*Work item*: Write out exactly the lines of the entries below, from the first through the line containing "## Round 1: p.Glu7Ile/p.Asp9Asn/p.Gln15Met", and nothing beyond them.

*Data excerpts*:
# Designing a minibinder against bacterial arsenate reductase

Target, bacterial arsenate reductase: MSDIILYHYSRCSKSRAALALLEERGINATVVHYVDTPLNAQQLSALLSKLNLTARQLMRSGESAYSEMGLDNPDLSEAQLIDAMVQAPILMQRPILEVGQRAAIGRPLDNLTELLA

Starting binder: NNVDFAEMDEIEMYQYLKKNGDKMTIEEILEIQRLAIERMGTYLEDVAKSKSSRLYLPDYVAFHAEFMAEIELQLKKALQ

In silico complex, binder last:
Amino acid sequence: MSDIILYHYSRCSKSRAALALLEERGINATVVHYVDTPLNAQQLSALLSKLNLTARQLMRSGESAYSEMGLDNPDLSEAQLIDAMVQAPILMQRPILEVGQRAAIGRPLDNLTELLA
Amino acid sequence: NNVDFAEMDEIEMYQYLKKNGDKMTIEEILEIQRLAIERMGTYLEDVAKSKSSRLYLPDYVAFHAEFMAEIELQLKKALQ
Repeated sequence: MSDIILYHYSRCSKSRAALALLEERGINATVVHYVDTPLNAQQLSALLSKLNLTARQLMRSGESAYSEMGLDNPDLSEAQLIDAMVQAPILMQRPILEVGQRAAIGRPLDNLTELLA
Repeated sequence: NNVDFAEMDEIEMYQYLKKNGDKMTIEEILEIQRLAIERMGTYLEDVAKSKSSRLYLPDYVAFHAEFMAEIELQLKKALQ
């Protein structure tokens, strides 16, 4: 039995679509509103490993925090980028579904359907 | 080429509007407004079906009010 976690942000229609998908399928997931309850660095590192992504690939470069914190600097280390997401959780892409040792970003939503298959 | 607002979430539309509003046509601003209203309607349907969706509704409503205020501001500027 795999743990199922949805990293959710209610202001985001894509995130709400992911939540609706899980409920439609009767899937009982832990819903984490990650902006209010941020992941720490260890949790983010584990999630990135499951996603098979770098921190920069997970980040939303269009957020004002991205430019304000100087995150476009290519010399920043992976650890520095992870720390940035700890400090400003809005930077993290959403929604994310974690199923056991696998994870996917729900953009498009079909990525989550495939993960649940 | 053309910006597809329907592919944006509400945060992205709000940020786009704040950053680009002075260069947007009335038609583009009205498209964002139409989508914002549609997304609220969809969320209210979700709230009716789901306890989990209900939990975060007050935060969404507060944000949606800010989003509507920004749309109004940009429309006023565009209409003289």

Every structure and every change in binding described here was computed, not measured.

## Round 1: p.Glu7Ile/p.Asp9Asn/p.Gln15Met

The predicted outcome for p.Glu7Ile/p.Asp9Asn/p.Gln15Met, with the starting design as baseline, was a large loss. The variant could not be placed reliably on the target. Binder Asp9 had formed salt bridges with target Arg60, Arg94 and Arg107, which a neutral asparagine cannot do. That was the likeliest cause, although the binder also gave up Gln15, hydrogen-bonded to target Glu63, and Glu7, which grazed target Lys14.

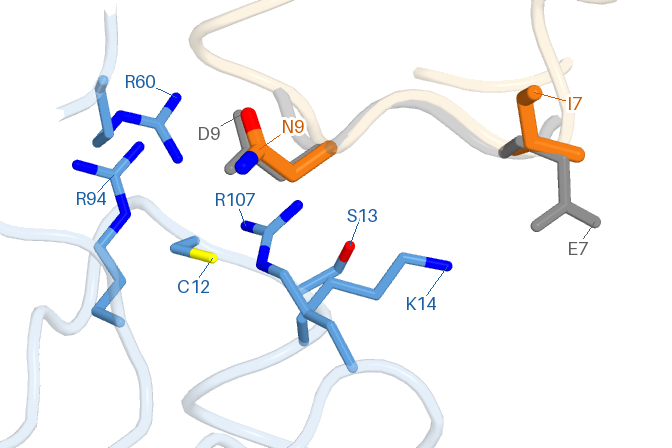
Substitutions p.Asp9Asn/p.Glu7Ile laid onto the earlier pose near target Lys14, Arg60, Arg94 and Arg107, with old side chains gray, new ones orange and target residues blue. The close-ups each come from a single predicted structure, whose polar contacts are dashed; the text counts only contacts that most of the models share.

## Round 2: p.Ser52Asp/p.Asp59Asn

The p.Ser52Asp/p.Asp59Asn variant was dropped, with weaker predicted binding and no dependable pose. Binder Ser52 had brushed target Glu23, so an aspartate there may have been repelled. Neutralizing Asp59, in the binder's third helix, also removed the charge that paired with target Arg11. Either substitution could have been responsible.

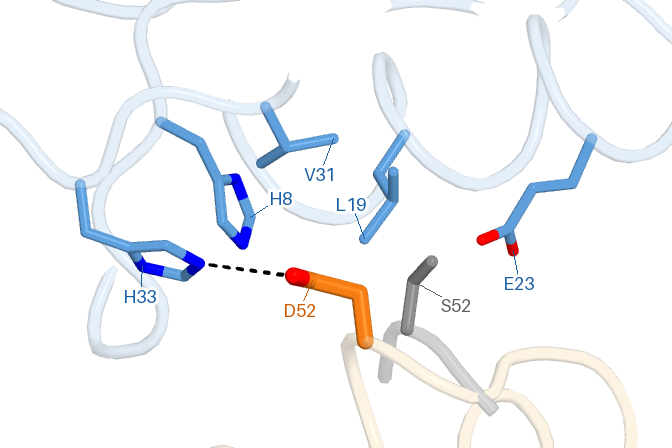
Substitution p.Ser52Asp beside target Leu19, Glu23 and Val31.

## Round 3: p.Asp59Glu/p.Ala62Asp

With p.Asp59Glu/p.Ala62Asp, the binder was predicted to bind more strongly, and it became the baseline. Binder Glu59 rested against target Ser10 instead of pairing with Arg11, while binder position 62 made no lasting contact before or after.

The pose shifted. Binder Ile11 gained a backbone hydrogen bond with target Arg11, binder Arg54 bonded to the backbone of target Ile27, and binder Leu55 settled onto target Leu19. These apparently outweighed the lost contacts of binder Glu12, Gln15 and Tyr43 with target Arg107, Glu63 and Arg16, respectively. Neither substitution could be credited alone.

*Exercise output*:
# Designing a minibinder against bacterial arsenate reductase

Target, bacterial arsenate reductase: MSDIILYHYSRCSKSRAALALLEERGINATVVHYVDTPLNAQQLSALLSKLNLTARQLMRSGESAYSEMGLDNPDLSEAQLIDAMVQAPILMQRPILEVGQRAAIGRPLDNLTELLA

Starting binder: NNVDFAEMDEIEMYQYLKKNGDKMTIEEILEIQRLAIERMGTYLEDVAKSKSSRLYLPDYVAFHAEFMAEIELQLKKALQ

In silico complex, binder last:
Amino acid sequence: MSDIILYHYSRCSKSRAALALLEERGINATVVHYVDTPLNAQQLSALLSKLNLTARQLMRSGESAYSEMGLDNPDLSEAQLIDAMVQAPILMQRPILEVGQRAAIGRPLDNLTELLA
Amino acid sequence: NNVDFAEMDEIEMYQYLKKNGDKMTIEEILEIQRLAIERMGTYLEDVAKSKSSRLYLPDYVAFHAEFMAEIELQLKKALQ
Repeated sequence: MSDIILYHYSRCSKSRAALALLEERGINATVVHYVDTPLNAQQLSALLSKLNLTARQLMRSGESAYSEMGLDNPDLSEAQLIDAMVQAPILMQRPILEVGQRAAIGRPLDNLTELLA
Repeated sequence: NNVDFAEMDEIEMYQYLKKNGDKMTIEEILEIQRLAIERMGTYLEDVAKSKSSRLYLPDYVAFHAEFMAEIELQLKKALQ
């Protein structure tokens, strides 16, 4: 039995679509509103490993925090980028579904359907 | 080429509007407004079906009010 976690942000229609998908399928997931309850660095590192992504690939470069914190600097280390997401959780892409040792970003939503298959 | 607002979430539309509003046509601003209203309607349907969706509704409503205020501001500027 795999743990199922949805990293959710209610202001985001894509995130709400992911939540609706899980409920439609009767899937009982832990819903984490990650902006209010941020992941720490260890949790983010584990999630990135499951996603098979770098921190920069997970980040939303269009957020004002991205430019304000100087995150476009290519010399920043992976650890520095992870720390940035700890400090400003809005930077993290959403929604994310974690199923056991696998994870996917729900953009498009079909990525989550495939993960649940 | 053309910006597809329907592919944006509400945060992205709000940020786009704040950053680009002075260069947007009335038609583009009205498209964002139409989508914002549609997304609220969809969320209210979700709230009716789901306890989990209900939990975060007050935060969404507060944000949606800010989003509507920004749309109004940009429309006023565009209409003289």

Every structure and every change in binding described here was computed, not measured.

## Round 1: p.Glu7Ile/p.Asp9Asn/p.Gln15Met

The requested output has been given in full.